WORK INSTRUCTION → Exactly as they appear below, repeat the lines from the one with "Aspartate in place" through the one with "Given tryptophan in", and no others.

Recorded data
★ ★ ★ ★ ★ ★ ★
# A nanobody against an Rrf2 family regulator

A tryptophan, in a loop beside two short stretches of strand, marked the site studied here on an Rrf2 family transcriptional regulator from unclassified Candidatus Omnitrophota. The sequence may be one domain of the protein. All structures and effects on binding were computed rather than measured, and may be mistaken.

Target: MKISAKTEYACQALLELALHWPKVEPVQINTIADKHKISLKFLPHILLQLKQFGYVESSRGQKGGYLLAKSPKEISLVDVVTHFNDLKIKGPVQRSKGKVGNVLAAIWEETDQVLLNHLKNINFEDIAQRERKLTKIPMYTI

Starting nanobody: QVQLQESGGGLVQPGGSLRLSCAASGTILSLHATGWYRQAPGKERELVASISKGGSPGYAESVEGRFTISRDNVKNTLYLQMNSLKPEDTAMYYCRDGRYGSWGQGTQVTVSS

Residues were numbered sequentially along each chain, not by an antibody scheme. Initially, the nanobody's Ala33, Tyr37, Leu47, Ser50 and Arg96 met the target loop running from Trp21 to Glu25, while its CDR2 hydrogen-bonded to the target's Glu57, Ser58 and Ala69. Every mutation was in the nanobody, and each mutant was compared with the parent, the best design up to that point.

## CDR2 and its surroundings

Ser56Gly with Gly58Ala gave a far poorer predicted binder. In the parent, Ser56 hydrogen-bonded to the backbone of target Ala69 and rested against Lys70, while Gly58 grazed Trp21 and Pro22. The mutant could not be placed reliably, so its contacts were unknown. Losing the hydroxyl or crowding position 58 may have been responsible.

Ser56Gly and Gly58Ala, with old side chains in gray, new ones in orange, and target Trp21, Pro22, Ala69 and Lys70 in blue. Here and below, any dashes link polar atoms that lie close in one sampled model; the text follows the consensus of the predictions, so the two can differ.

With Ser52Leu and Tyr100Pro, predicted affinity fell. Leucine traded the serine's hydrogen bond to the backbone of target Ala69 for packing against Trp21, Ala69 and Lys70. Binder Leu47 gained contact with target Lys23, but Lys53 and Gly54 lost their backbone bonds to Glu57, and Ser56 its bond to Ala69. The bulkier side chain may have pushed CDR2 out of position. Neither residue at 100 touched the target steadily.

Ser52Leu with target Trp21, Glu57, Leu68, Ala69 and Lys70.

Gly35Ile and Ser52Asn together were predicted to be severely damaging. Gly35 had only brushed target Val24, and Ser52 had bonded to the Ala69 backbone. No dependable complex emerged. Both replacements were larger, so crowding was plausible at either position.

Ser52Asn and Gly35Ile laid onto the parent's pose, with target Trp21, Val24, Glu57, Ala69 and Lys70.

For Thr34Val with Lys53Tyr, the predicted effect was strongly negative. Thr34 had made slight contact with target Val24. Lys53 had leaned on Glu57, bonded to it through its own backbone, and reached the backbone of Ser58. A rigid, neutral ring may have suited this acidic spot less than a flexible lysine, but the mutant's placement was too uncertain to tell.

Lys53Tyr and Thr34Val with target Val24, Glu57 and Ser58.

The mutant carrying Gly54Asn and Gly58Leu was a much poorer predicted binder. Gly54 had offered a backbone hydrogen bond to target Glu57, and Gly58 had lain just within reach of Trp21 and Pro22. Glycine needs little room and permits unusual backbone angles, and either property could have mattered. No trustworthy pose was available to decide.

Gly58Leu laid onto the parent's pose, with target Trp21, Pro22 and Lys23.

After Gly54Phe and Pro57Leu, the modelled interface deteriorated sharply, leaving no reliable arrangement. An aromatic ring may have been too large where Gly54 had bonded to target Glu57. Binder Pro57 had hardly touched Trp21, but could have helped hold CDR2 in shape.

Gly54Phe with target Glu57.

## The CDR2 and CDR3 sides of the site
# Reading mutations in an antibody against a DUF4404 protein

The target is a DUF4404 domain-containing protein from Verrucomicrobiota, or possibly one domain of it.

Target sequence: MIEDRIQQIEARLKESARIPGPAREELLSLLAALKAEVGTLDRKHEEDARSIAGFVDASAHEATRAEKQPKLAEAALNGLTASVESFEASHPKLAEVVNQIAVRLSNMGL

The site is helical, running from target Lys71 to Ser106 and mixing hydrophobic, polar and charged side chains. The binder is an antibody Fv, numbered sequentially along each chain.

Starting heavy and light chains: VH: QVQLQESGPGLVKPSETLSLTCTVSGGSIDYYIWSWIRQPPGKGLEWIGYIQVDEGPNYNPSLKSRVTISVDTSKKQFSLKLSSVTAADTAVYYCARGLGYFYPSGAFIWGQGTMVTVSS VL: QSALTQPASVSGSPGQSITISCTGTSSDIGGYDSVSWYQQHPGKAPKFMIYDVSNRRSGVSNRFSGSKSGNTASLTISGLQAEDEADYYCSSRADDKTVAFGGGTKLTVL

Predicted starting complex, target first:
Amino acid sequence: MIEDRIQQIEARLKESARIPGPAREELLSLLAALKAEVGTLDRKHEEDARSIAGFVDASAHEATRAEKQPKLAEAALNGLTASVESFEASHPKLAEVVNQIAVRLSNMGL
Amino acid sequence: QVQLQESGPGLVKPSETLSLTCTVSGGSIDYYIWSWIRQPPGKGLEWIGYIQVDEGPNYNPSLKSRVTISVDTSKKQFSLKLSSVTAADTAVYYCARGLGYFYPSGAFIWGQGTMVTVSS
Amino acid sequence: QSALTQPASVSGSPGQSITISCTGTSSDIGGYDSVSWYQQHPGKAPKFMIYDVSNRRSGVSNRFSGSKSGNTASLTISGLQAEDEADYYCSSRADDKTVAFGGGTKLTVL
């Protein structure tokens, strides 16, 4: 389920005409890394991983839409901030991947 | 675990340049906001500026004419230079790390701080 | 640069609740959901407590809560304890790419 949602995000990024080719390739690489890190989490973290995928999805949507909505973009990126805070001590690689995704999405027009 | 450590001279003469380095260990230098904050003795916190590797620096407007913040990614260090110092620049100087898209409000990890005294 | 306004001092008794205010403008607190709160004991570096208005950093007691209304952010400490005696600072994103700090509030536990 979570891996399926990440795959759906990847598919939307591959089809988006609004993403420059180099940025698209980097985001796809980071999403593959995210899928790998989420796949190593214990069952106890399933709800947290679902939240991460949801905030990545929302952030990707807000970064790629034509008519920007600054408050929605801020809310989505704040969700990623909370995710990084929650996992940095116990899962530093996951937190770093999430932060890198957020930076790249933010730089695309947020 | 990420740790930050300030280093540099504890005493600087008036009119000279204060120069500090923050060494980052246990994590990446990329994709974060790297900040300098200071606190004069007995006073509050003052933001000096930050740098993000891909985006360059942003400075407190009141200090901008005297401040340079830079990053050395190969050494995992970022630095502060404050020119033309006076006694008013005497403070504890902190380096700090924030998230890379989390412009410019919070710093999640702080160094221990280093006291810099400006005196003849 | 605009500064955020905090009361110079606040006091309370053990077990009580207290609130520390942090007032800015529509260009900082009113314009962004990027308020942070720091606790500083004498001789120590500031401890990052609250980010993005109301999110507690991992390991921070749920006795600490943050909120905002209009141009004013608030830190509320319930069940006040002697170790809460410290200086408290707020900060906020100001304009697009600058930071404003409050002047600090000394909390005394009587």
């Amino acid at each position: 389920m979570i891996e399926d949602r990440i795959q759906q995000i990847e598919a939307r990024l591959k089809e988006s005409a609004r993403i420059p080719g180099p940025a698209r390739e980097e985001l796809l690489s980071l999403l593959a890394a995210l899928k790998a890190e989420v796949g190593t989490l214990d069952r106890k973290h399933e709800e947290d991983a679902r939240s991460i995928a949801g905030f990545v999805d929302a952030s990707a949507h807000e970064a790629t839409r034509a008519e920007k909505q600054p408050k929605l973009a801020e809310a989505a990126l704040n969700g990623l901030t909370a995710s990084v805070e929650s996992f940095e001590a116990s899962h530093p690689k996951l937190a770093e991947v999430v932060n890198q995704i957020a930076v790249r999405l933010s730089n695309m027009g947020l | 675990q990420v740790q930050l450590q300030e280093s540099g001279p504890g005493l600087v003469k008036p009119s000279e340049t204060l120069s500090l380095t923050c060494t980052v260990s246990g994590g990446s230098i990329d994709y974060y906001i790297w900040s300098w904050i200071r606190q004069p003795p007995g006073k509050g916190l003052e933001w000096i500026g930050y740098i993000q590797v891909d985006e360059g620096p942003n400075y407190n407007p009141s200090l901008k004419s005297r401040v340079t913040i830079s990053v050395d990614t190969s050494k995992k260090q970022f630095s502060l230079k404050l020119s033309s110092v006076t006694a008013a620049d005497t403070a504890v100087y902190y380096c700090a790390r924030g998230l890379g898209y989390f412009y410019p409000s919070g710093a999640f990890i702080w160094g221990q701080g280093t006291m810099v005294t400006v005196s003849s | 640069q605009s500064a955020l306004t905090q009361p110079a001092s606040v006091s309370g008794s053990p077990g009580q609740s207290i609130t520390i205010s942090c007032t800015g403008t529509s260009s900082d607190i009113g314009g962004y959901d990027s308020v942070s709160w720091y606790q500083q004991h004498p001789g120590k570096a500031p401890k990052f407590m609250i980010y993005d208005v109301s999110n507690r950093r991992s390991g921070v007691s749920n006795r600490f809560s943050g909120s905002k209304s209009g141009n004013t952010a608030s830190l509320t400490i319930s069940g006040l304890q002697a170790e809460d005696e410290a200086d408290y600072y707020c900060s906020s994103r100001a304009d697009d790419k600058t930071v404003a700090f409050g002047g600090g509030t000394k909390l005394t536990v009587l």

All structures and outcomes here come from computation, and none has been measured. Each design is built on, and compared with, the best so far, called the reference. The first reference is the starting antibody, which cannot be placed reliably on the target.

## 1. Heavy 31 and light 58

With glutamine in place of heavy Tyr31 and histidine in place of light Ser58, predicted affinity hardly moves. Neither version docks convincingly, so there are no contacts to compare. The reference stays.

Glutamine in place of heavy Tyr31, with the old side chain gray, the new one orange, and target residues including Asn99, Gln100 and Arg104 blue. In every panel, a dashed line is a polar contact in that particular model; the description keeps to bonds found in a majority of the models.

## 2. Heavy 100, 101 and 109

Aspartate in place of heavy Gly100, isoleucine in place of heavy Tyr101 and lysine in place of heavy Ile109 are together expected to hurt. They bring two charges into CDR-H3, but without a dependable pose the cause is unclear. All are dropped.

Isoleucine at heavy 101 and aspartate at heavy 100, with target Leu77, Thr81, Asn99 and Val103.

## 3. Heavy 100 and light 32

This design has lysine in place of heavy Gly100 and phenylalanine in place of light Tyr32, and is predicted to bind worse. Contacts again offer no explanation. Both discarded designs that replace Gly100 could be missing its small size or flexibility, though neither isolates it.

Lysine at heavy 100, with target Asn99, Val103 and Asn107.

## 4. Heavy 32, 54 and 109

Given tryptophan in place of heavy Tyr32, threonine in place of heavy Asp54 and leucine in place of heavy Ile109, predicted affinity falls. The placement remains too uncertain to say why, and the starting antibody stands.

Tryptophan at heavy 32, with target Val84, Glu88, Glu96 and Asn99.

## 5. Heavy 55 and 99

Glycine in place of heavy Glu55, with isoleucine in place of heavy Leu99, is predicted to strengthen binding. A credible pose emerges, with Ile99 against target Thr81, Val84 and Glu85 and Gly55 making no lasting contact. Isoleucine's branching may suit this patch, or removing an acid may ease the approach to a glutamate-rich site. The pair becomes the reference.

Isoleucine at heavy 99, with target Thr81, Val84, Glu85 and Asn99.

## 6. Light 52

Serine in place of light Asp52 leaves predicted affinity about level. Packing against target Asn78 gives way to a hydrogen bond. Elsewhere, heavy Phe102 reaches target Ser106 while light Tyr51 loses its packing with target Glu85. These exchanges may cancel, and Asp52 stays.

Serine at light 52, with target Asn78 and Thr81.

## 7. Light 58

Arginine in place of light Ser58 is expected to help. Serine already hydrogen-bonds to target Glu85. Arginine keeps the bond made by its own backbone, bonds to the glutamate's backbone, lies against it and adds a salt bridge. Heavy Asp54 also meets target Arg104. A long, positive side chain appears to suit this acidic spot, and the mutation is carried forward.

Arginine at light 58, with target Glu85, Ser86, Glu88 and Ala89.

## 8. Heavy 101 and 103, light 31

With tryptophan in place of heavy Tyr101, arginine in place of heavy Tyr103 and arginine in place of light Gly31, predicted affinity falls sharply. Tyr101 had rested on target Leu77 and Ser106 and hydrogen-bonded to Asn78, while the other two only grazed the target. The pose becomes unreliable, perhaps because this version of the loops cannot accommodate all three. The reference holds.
★ ★ ★ ★ ★ ★ ★
YOUR SOLUTION →
Aspartate in place of heavy Gly100, isoleucine in place of heavy Tyr101 and lysine in place of heavy Ile109 are together expected to hurt. They bring two charges into CDR-H3, but without a dependable pose the cause is unclear. All are dropped.

Isoleucine at heavy 101 and aspartate at heavy 100, with target Leu77, Thr81, Asn99 and Val103.

## 3. Heavy 100 and light 32

This design has lysine in place of heavy Gly100 and phenylalanine in place of light Tyr32, and is predicted to bind worse. Contacts again offer no explanation. Both discarded designs that replace Gly100 could be missing its small size or flexibility, though neither isolates it.

Lysine at heavy 100, with target Asn99, Val103 and Asn107.

## 4. Heavy 32, 54 and 109

Given tryptophan in place of heavy Tyr32, threonine in place of heavy Asp54 and leucine in place of heavy Ile109, predicted affinity falls. The placement remains too uncertain to say why, and the starting antibody stands.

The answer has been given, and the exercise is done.